**Instructions for the task**
Filter the records below for the word "contacts". Keep each line that has it.

- Opening Delimiter -

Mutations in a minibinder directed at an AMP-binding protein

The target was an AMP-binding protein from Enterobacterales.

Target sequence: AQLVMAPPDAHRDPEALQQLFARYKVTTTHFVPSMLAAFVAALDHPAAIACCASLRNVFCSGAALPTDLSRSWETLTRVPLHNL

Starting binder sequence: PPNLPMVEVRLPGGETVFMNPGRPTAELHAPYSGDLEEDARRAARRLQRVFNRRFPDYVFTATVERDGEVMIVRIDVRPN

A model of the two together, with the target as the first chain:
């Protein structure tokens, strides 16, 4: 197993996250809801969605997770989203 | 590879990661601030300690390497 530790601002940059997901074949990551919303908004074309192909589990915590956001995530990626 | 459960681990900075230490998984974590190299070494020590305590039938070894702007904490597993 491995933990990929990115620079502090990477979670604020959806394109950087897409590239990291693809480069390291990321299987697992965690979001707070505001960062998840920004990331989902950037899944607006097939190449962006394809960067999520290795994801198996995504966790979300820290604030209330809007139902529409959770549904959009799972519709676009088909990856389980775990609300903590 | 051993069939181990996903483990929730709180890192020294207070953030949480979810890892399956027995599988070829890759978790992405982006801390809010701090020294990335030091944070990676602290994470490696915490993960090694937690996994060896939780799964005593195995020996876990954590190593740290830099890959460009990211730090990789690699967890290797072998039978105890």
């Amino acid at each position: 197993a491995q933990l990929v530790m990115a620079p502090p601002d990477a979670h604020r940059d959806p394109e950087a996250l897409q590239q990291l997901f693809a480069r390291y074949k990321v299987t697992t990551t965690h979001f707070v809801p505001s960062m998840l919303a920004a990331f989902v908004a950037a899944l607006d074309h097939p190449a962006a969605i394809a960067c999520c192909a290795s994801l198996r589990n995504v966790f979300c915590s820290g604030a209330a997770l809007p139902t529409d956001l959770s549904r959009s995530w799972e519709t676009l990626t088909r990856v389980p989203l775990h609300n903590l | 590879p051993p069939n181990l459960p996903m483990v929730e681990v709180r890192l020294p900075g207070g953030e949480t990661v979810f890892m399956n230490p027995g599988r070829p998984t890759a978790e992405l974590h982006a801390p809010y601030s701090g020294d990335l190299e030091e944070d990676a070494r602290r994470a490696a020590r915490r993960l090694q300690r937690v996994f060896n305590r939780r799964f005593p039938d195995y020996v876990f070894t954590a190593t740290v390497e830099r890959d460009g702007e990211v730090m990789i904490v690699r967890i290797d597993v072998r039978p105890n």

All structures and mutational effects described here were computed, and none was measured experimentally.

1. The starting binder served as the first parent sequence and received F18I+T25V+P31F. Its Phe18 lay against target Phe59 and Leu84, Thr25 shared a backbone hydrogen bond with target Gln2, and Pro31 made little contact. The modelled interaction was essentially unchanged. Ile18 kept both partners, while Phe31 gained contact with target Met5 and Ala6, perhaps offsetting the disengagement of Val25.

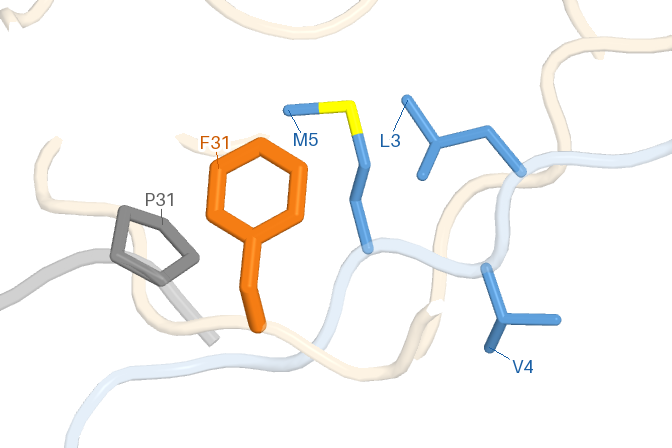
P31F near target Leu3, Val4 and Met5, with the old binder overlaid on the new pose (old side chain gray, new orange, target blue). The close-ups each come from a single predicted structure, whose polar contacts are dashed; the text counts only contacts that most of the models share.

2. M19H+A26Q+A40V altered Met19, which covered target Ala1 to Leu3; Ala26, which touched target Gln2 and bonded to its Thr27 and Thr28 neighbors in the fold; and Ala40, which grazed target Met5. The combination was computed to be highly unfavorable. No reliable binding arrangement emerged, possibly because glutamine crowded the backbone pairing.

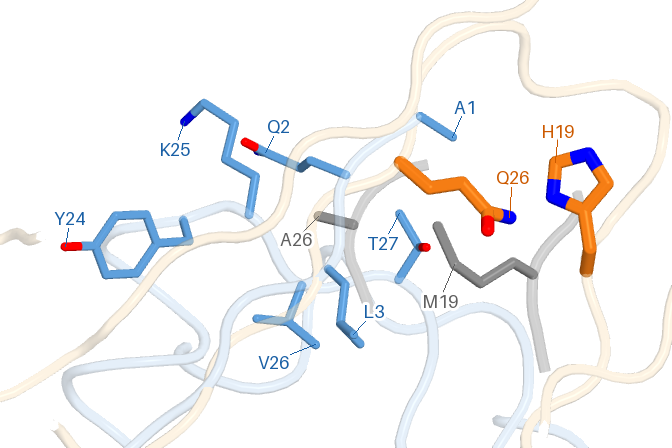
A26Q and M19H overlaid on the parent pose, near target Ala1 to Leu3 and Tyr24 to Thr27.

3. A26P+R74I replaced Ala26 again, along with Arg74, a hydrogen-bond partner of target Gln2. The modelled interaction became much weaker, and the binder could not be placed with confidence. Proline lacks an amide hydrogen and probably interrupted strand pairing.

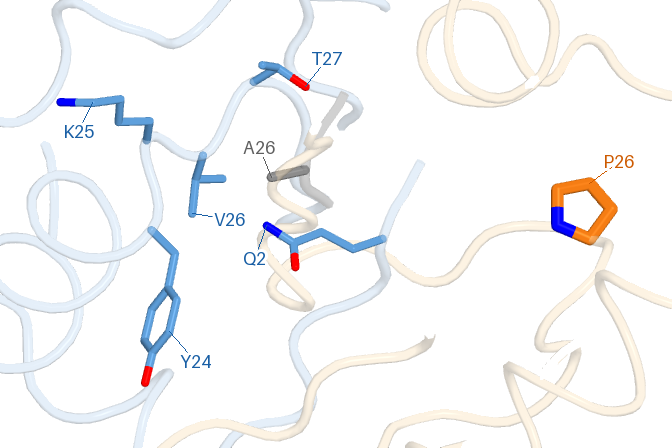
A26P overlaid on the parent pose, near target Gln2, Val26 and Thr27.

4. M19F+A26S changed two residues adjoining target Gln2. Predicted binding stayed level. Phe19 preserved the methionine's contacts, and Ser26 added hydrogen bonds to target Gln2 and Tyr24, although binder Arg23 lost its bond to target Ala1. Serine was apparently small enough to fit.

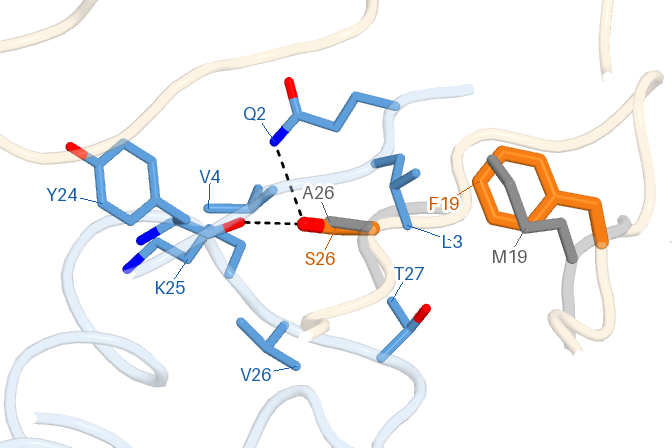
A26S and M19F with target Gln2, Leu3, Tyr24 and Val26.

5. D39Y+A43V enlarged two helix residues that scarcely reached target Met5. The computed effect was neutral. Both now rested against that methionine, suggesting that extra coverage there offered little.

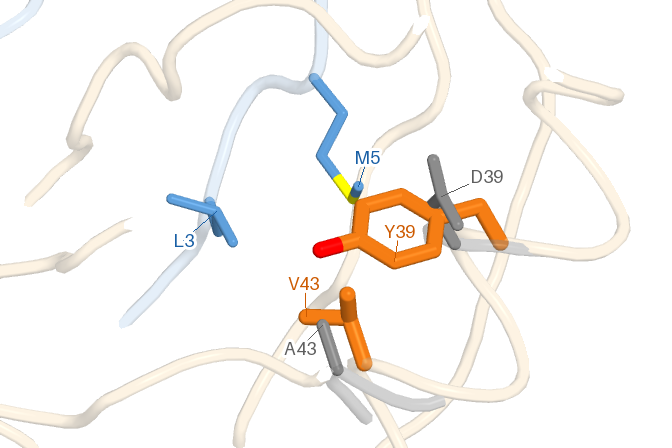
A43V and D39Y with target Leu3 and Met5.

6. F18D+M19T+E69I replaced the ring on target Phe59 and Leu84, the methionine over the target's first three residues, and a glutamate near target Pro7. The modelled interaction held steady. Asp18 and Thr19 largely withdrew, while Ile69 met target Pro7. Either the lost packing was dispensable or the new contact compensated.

- Closing Delimiter -

**Written answer**
P31F near target Leu3, Val4 and Met5, with the old binder overlaid on the new pose (old side chain gray, new orange, target blue). The close-ups each come from a single predicted structure, whose polar contacts are dashed; the text counts only contacts that most of the models share.
4. M19F+A26S changed two residues adjoining target Gln2. Predicted binding stayed level. Phe19 preserved the methionine's contacts, and Ser26 added hydrogen bonds to target Gln2 and Tyr24, although binder Arg23 lost its bond to target Ala1. Serine was apparently small enough to fit.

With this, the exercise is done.